NCLEX-PN
● Premature Atrial Contractions (PACs) : These occur when atrial depolarization occurs prematurely, followed by a compensatory pause. The heart rate is typically normal, rhythm irregular due to the pause, P waves precede each QRS complex but may not be uniformly shaped, PR interval is within the normal range (0.12-0.20 seconds), QRS complexes are uniform (0.06-0.12 seconds). PACs can result from various causes, including hypertension, ischemia, hypoxia, electrolyte imbalances, medications (e.g., digitalis), stress, fatigue, stimulant use (e.g., caffeine, nicotine), valve abnormalities, infectious diseases, or may occur in clients without underlying cardiac conditions. Symptoms are often palpitations and a sensation of a "missed beat." Treatment depends on symptoms and may involve addressing underlying causes or medications like calcium channel blockers and beta-blockers.

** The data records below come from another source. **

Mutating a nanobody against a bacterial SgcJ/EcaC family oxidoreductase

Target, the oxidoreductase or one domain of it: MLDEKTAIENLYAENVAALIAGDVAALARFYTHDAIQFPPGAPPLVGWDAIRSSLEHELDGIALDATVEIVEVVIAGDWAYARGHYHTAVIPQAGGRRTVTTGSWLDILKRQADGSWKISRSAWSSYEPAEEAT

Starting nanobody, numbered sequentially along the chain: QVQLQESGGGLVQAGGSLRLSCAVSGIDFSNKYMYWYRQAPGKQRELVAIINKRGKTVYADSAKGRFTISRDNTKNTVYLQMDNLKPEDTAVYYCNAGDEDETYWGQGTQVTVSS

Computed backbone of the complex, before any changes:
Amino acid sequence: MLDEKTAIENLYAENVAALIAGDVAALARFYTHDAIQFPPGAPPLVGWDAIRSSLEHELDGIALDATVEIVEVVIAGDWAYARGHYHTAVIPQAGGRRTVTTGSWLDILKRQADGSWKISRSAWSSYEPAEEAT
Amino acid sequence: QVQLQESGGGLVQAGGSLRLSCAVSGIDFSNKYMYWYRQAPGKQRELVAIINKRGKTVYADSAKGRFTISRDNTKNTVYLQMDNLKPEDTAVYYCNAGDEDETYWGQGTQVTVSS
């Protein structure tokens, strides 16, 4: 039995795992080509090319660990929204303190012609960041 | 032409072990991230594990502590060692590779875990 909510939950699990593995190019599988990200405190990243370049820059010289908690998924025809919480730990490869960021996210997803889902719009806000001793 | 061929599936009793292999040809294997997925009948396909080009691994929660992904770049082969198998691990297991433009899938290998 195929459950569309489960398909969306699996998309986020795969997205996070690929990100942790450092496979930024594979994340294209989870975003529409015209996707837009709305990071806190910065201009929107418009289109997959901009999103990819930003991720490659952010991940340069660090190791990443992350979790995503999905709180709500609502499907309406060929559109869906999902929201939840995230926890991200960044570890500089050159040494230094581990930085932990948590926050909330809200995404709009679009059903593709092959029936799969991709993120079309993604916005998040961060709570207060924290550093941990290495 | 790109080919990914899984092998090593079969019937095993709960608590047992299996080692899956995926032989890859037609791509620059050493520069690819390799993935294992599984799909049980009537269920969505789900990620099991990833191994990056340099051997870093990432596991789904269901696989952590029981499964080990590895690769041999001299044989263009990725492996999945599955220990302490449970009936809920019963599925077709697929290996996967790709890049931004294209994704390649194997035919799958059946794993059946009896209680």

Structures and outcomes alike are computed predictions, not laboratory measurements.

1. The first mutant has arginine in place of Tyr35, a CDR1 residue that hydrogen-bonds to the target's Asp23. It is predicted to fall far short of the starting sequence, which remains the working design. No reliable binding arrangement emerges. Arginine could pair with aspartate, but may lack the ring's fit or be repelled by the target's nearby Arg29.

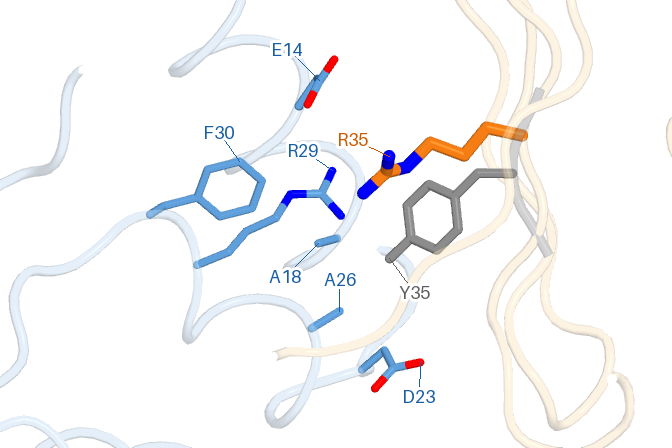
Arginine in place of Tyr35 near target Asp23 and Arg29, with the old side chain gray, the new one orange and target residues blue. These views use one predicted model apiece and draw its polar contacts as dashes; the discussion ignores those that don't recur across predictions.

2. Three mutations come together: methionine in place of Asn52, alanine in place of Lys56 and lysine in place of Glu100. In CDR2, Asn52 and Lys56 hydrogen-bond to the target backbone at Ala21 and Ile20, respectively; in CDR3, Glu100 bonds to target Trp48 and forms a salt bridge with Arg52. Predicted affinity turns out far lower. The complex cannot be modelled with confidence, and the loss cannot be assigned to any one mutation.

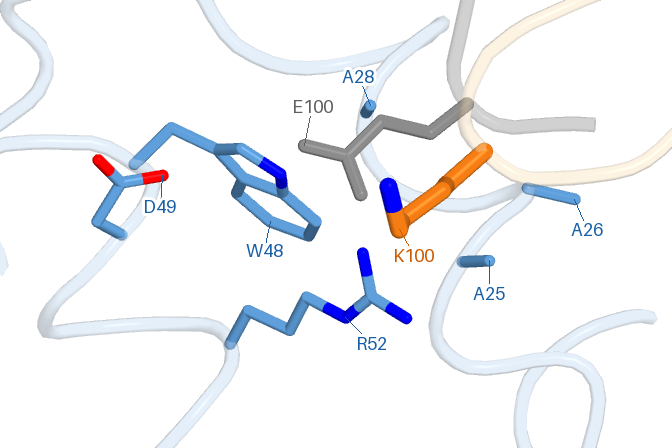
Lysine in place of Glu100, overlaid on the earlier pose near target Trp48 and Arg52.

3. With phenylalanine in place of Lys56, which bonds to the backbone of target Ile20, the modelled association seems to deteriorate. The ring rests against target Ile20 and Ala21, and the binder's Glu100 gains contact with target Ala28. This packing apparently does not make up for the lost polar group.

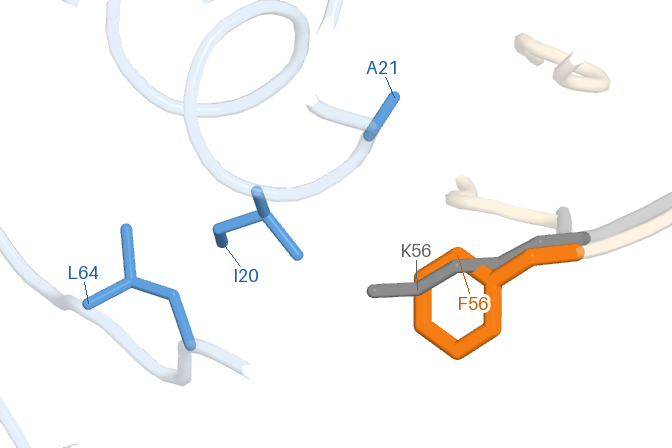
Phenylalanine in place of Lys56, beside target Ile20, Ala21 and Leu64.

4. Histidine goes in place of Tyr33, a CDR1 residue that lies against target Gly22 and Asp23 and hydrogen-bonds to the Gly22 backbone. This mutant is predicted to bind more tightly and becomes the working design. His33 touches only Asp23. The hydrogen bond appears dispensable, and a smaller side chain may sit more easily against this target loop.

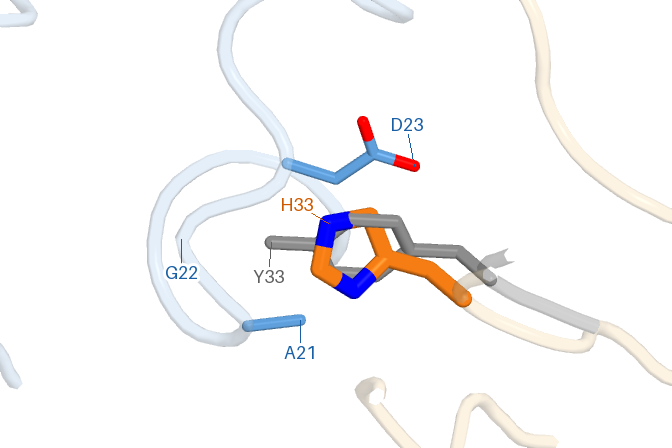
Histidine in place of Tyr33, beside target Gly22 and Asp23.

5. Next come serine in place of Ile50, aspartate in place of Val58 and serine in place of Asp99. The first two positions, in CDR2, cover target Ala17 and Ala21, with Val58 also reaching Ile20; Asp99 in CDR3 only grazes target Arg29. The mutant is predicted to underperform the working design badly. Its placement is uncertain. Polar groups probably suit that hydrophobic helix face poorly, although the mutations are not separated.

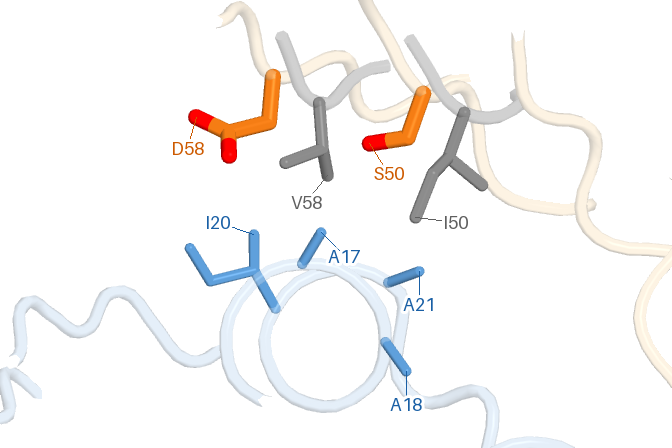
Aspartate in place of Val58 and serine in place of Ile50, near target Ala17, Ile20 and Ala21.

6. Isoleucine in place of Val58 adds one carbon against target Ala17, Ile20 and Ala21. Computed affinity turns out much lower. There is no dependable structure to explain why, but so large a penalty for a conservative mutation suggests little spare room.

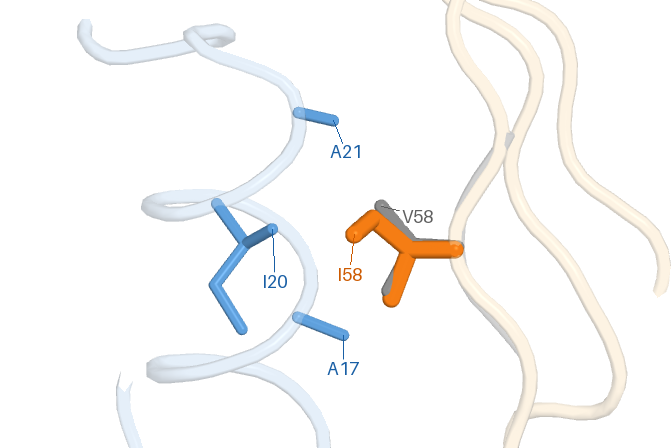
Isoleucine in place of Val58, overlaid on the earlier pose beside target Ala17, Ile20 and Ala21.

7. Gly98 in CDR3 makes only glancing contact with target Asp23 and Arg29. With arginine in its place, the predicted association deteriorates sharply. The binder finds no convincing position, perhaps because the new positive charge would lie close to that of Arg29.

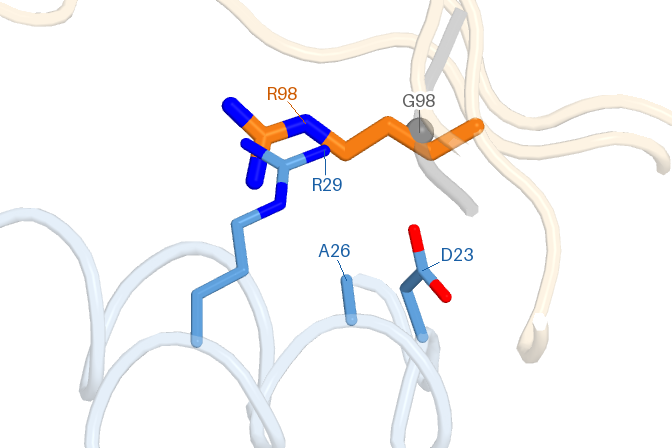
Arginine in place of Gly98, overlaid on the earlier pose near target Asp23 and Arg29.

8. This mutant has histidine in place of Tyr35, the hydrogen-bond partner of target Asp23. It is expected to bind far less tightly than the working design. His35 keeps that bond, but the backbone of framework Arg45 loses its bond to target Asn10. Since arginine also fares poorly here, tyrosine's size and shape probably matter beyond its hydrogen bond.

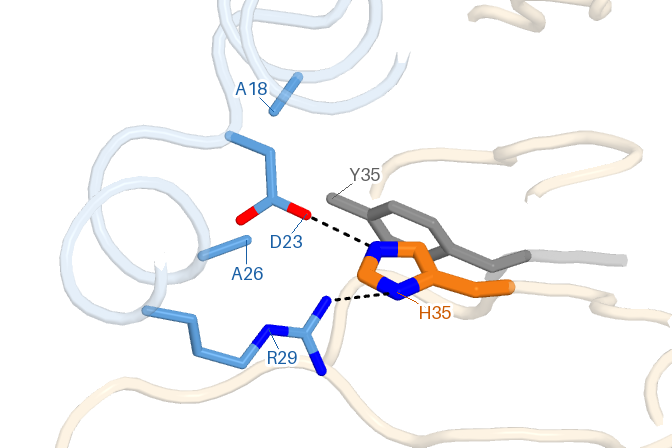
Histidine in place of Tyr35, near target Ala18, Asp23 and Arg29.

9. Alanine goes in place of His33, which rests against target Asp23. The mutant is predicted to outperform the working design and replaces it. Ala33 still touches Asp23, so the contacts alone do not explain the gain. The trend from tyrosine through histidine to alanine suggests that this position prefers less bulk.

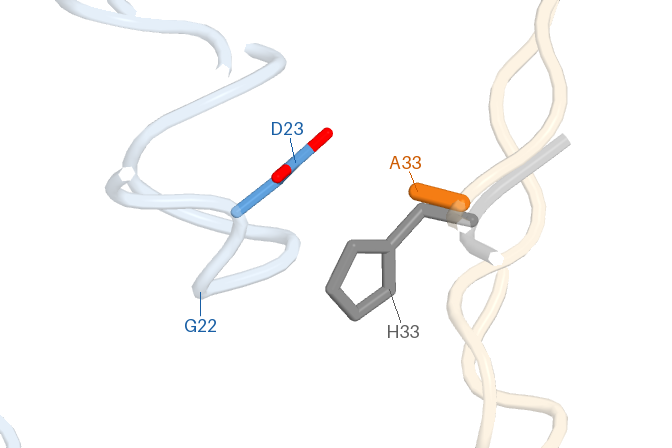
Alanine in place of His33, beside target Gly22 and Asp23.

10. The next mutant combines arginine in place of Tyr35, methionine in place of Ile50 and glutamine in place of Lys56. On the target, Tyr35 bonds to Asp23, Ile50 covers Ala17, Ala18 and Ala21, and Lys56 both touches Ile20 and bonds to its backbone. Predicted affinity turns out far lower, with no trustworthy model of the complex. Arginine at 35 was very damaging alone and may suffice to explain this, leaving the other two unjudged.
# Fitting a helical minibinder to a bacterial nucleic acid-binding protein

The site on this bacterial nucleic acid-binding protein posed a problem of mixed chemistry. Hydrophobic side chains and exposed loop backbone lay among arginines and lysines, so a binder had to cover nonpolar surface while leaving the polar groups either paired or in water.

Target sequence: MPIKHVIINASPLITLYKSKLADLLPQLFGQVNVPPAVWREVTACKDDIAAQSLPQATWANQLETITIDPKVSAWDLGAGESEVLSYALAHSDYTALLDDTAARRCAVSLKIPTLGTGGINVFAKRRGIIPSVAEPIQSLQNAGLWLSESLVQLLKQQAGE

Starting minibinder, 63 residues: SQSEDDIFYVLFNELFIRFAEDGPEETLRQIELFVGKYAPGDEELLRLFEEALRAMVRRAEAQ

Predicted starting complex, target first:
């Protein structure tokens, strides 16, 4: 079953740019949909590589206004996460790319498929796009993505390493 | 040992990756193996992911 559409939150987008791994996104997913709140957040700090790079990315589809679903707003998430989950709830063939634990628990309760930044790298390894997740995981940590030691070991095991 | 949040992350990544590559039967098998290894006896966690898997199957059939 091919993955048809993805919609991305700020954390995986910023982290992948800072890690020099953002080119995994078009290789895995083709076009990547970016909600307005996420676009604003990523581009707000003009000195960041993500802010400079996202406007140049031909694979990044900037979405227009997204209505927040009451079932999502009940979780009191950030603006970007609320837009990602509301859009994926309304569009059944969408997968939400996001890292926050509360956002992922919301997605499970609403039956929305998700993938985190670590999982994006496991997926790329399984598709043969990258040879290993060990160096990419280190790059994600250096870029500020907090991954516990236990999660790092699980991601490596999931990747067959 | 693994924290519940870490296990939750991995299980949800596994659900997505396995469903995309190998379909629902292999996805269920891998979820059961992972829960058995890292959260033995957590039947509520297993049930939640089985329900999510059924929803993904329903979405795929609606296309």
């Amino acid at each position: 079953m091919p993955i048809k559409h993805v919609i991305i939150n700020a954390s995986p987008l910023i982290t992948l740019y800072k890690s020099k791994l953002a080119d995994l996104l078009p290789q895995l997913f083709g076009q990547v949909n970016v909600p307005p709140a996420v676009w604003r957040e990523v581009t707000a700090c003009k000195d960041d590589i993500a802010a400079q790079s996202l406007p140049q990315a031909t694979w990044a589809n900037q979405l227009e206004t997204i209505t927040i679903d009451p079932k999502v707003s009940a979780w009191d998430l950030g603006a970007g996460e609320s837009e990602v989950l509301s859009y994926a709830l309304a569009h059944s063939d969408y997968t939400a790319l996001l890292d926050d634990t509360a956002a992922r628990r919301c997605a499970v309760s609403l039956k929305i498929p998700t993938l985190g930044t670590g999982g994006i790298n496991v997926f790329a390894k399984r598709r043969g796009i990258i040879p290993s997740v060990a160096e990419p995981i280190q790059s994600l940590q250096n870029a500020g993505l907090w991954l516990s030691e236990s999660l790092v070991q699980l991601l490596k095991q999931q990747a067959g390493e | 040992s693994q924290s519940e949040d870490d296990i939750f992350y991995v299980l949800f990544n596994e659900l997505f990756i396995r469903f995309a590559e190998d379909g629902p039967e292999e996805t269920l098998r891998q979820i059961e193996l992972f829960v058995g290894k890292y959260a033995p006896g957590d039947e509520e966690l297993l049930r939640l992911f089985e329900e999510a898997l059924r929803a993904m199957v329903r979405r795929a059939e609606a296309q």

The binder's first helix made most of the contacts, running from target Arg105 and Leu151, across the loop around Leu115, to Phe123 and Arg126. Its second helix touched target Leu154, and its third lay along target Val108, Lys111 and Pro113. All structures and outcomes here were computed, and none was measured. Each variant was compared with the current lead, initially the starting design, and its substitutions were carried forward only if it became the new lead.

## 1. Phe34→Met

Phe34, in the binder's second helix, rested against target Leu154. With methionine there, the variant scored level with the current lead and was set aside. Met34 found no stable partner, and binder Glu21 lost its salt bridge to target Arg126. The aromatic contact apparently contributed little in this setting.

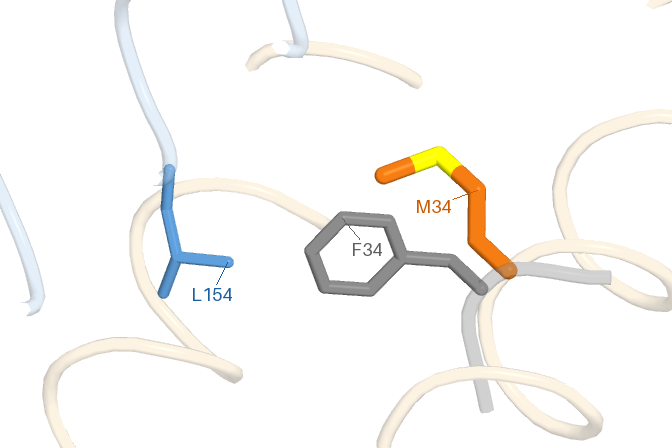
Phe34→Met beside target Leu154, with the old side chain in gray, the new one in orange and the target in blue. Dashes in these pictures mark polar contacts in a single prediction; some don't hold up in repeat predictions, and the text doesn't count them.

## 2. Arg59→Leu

● Supraventricular Tachycardia (SVT): This includes all tachyarrhythmias with a heart rate exceeding 150 beats per minute. The atrial and ventricular rates range from 150 to 250 beats per minute, rhythm is regular, P waves may not be visible due to their proximity to the QRS complex, PR interval is not discernable, QRS complexes are uniform (0.06-0.12 seconds). Risk factors include atherosclerosis, hypokalemia, hypoxia, stress, and stimulant use. Symptoms may include polyuria, palpitations, syncope, dizziness, chest tightness, diaphoresis, fatigue, and shortness of breath. Complications may include heart failure. Treatment options include vagal maneuvers (e.g., Valsalva maneuver, coughing), oxygen supplementation, medications (e.g., adenosine, cardioversion), and addressing underlying causes.